§ **ACTIVITY**
Retype exactly the lines of the material below, from the one containing "All structures and" through the last, with both ends kept.

§ **MATERIAL FOR THE TASK**

--- START ---

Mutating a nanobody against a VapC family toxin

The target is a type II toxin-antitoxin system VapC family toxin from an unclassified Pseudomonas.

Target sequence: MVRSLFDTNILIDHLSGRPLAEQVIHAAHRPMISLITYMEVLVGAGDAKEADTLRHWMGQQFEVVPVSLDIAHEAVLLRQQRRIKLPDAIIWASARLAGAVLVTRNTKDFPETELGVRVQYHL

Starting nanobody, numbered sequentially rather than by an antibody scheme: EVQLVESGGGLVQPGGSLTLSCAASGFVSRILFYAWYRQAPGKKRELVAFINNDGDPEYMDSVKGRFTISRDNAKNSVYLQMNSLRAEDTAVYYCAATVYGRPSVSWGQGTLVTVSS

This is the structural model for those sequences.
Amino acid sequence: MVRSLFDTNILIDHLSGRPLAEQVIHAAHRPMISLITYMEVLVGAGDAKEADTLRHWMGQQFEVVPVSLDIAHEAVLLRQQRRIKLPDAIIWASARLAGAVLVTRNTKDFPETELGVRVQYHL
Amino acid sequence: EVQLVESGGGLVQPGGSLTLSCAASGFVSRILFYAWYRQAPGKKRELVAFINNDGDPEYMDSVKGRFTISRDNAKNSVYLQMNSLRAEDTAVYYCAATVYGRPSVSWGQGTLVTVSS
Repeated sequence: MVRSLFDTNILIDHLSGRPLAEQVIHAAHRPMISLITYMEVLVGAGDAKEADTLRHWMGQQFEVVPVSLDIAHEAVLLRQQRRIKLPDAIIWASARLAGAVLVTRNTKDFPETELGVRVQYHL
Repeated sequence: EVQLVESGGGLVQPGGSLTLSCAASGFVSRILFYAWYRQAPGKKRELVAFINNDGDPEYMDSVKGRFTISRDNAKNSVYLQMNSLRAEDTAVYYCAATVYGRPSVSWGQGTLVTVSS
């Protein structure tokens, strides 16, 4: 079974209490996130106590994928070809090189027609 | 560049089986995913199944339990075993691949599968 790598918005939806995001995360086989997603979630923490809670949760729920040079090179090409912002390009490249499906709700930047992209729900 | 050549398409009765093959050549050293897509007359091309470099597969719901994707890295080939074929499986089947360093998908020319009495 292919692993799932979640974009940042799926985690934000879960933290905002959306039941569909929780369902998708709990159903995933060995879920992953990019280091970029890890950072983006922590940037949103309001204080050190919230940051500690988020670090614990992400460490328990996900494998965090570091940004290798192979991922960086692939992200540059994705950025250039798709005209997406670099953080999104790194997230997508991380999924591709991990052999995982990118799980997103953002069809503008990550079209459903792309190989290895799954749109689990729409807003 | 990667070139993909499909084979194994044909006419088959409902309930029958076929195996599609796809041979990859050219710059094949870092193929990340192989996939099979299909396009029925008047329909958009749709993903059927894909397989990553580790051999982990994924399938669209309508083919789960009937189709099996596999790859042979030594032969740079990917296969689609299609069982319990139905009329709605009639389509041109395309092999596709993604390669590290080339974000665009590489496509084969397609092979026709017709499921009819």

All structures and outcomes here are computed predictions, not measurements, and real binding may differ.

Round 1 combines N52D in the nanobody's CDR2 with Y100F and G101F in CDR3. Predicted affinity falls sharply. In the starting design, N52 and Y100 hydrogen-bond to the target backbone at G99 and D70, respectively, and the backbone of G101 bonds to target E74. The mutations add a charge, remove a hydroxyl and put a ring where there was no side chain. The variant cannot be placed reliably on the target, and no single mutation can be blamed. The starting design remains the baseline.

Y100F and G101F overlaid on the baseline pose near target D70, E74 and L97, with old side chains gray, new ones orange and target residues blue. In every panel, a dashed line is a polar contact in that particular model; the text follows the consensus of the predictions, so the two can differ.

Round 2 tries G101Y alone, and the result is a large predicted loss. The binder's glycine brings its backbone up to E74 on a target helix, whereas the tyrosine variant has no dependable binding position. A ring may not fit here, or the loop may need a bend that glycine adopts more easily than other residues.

--- END ---

§ **EXERCISE ANSWER**
All structures and outcomes here are computed predictions, not measurements, and real binding may differ.

Round 1 combines N52D in the nanobody's CDR2 with Y100F and G101F in CDR3. Predicted affinity falls sharply. In the starting design, N52 and Y100 hydrogen-bond to the target backbone at G99 and D70, respectively, and the backbone of G101 bonds to target E74. The mutations add a charge, remove a hydroxyl and put a ring where there was no side chain. The variant cannot be placed reliably on the target, and no single mutation can be blamed. The starting design remains the baseline.

Y100F and G101F overlaid on the baseline pose near target D70, E74 and L97, with old side chains gray, new ones orange and target residues blue. In every panel, a dashed line is a polar contact in that particular model; the text follows the consensus of the predictions, so the two can differ.

Round 2 tries G101Y alone, and the result is a large predicted loss. The binder's glycine brings its backbone up to E74 on a target helix, whereas the tyrosine variant has no dependable binding position. A ring may not fit here, or the loop may need a bend that glycine adopts more easily than other residues.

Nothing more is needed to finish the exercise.